- Nationality: Australian
- Born: 3 January 1943 (age 83) Soveria Mannelli, Calabria, Italy
- Retired: 1998

Australian GT Production Car Championship
- Years active: 1997–98
- Teams: House of Maserati
- Best finish: 8th in 1998 Australian GT Production Car Championship

Previous series
- 1967–68 1968–84 1968–71 1975 1977–79: Australian 1½ Litre Champ. Australian Drivers' Champ. Tasman Series Australian Formula 2 Champ. Rothmans Int. Series

Championship titles
- 1980 1981 1982 1983: Australian Drivers' Champ. Australian Drivers' Champ. Australian Drivers' Champ. Australian Drivers' Champ.

= Alfredo Costanzo =

Australian racing driver

Alfredo Costanzo (born 3 January 1943, in Soveria Mannelli, Calabria, Italy) is a retired Italian born Australian racing driver. From 1980 to 1983 Costanzo won four Australian Drivers' Championships in a row, equalling the record set by Bib Stillwell from 1962 to 1965.

==Career==
===Formula racing===
Born in Soveria Mannelli, Calabria, Italy, Costanzo was Australia's foremost domestic open wheeler driver in the late 70s and early 80s. Under the patronage of Porsche Cars Australia distributor Alan Hamilton, Costanzo won four Australian Drivers' Championships, the CAMS Gold Star. His titles straddling the transition from F5000 to Formula Atlantic based Pacific cars.

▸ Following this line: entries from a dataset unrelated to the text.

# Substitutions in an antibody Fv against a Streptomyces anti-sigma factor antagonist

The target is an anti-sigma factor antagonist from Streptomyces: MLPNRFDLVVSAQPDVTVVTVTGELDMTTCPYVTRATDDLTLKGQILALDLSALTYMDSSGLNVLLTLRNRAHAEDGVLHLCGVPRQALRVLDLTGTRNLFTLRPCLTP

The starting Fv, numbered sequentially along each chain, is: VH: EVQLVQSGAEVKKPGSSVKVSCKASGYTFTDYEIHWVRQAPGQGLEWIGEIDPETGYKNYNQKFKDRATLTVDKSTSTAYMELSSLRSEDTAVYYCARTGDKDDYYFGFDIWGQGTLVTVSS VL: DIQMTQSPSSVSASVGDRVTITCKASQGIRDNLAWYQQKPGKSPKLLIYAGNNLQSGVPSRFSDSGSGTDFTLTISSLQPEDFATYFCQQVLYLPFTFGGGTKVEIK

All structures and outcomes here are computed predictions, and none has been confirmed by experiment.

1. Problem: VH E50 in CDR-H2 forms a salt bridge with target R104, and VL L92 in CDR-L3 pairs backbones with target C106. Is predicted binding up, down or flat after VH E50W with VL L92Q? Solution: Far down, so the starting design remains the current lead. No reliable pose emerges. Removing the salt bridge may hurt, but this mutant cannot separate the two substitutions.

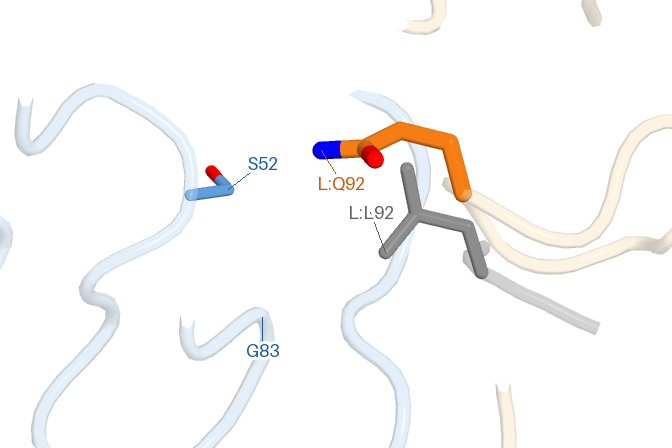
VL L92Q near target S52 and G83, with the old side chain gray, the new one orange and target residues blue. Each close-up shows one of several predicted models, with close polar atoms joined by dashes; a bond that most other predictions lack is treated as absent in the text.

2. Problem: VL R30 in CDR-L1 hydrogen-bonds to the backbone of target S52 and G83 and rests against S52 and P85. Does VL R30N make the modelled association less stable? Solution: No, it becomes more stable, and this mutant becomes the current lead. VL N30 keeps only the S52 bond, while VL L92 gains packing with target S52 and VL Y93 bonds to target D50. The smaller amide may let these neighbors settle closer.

Costanzo commenced his Formula 5000 career racing a Lola T332 which he purchased in partnership with his brother in law and team mechanic, Marino Ciuffetelli. Marino was responsible for preparing Costanzo's race car and they shared three years competing in the Rothmans series from 1977 to 1979. They were able to secure sponsorship from Stock 84 Brandy and competed in all of the scheduled races for the 1979/80 F5000 race series. In 1981 Costanzo made the switch to race under Alan Hamilton in the same Lola T430 as part of the Porsche Racing team.

The first of Costanzo's four Gold Stars was won utilising a conventional Lola T430, but the following 1981 title, the last Formula 5000 national level title ever held globally, utilised a McLaren M26, modified to incorporate ground effect by Tiga Race Cars. Costanzo won the 1982 and 1983 Australian Drivers' Championships driving a Tiga FA81 powered by a 1.6-litre, 4 cyl Ford BDA engine. Driving the FA81, Costanzo also finished second to longtime rival John Bowe in his similarly powered Ralt RT4/85 in the 1984 championship, before Alan Hamilton pulled out of open wheel racing following Costanzo's 4th place at the 1984 Australian Grand Prix leaving Costanzo without a drive and into semi-retirement.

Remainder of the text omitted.